Cooperativas de trabalhadores, acrescenta Meyers, enfrentam “tensões inerentes” em um mercado capitalista – com trabalhadores-proprietários forçados a caminhar na linha entre proteger seu capital e garantir que todos os membros sejam recompensados com justiça por seu trabalho. A democracia operária deve ser reconciliada com “a necessidade de delegação e coordenação de autoridade para competir com sucesso com empresas não democráticas”, enquanto “os diferentes valores de mercado das habilidades dos membros … entram em conflito com a orientação para a equidade do projeto cooperativo dos trabalhadores”.
Essas tensões são agudas quando se trata do atual impulso para a equidade racial e de gênero, argumenta Meyers. “O atual período de expansão das cooperativas de trabalhadores se sente desconfortável com o desejo das cooperativas de atender às necessidades de seus trabalhadores, particularmente devido à reconfiguração dos chamados empregos da classe trabalhadora (manuais e serviços) como muito mais negros, pardos, e mulheres”.
Parte do problema está nas raízes das cooperativas de trabalhadores, cuja “escala organizacional e lucratividade do processo limitadas” podem levar a “salários de pobreza, excluindo efetivamente as pessoas que não puderam recorrer a empréstimos ou doações de riqueza familiar”. Outra questão é a maior facilidade dos brancos em acessar redes pessoais ou assumir o controle de estruturas informais – estruturas informais que, alerta Meyers, podem conferir “autoridade quase ilimitada”.
Outra barreira é a percepção aceita da classe trabalhadora como branca, industrial e masculina de maneiras que “minam a legitimidade dos outros”.
Por tudo isso, Meyers valoriza o movimento. “O trabalho está sob ataque.
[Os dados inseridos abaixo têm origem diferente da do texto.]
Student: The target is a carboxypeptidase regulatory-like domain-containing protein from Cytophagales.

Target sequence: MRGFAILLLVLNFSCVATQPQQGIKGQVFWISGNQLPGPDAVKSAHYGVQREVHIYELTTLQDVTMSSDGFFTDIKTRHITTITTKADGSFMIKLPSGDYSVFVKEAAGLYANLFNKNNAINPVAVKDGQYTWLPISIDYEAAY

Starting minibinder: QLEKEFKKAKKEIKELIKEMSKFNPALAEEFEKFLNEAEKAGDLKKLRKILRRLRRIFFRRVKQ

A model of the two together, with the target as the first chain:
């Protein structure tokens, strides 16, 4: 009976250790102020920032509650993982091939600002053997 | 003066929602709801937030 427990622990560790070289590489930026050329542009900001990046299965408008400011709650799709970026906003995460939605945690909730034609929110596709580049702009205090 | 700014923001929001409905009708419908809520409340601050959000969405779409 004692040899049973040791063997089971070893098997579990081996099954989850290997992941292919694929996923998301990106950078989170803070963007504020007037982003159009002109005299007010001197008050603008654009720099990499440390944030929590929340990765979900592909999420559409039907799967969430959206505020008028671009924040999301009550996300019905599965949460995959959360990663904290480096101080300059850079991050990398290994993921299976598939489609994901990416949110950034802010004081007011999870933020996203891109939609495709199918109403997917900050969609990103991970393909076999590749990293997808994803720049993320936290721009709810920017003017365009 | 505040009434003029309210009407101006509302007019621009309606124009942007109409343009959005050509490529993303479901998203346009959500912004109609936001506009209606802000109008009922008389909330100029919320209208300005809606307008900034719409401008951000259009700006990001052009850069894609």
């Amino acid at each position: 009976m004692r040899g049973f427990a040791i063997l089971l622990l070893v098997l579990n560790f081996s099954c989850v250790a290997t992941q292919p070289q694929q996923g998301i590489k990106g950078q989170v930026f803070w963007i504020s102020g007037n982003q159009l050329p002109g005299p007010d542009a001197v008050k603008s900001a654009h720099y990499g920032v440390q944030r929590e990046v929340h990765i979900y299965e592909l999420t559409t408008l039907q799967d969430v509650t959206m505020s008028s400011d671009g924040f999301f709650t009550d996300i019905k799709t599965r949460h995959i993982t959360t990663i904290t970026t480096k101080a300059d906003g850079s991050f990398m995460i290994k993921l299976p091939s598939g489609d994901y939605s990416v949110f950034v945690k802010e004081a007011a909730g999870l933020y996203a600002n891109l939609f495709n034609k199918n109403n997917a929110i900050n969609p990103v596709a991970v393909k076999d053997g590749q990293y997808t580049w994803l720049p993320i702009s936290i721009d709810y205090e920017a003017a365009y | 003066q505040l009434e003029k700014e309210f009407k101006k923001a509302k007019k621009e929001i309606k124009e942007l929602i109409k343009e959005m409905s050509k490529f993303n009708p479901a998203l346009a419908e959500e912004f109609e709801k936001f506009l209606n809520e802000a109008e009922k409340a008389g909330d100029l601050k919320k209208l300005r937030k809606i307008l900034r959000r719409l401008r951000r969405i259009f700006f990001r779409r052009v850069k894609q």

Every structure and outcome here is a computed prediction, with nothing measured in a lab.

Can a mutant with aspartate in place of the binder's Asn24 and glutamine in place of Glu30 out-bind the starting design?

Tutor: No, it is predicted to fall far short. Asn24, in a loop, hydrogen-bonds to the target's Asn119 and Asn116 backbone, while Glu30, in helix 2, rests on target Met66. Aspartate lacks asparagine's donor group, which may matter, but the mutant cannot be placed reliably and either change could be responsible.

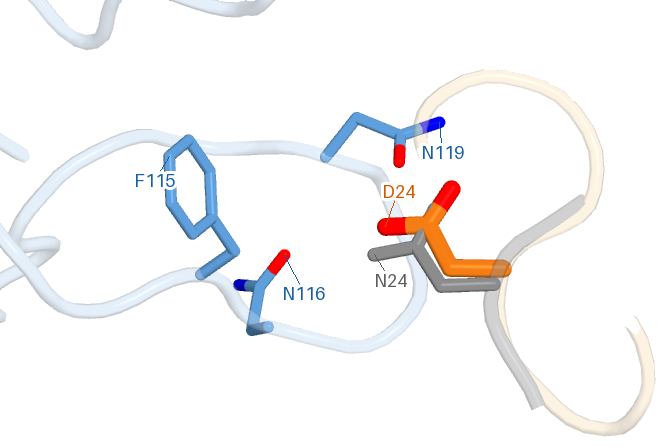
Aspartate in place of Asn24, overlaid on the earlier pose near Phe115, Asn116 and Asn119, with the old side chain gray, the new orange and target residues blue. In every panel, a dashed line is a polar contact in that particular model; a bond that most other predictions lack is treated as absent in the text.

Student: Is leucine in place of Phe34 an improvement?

Precisa de cooperativas de trabalhadores”, diz ela, valorizando-as como parte de uma economia social e solidária mais ampla: “diversas organizações e práticas como componentes poderosos de uma política de lugar não capitalista animada”. Em ambas as cooperativas, ela encontra falta de desigualdade de classe – bons salários, com igualdade salarial entre gênero e grupos raciais; contratações da classe trabalhadora; e, pelo menos na padaria, uma diversidade étnica muito melhorada desde os tempos da contracultura.
E quando ela pondera sobre os problemas alarmantes que o mundo enfrenta – desde o aumento da desigualdade e destruição ambiental até o aumento do autoritarismo – ela fica satisfeita ao encontrar “cooperativas de trabalhadores [que] foram capazes de resistir à naturalização da desigualdade”.
Ela ainda se preocupa que as cooperativas de trabalhadores possam oferecer apenas “abrigo temporário” em um mundo que força os trabalhadores a se tornarem “possessivos, guardando ferozmente seus portões contra aqueles percebidos como invasores e forasteiros”. Mas Meyers não é determinista: observando que “há condições sob as quais os trabalhadores escolherão compartilhar em vez de acumular, reconhecer em vez de pavimentar diferenças e divisões, abordar em vez de explorar privilégios e desvantagens”, ela diz que a humanidade escolhe seu futuro .
“Sem a participação ativa de todos os trabalhadores, essas escolhas provavelmente serão para exploração contínua. Mas outro mundo – cooperativo e igualitário – é realmente possível.”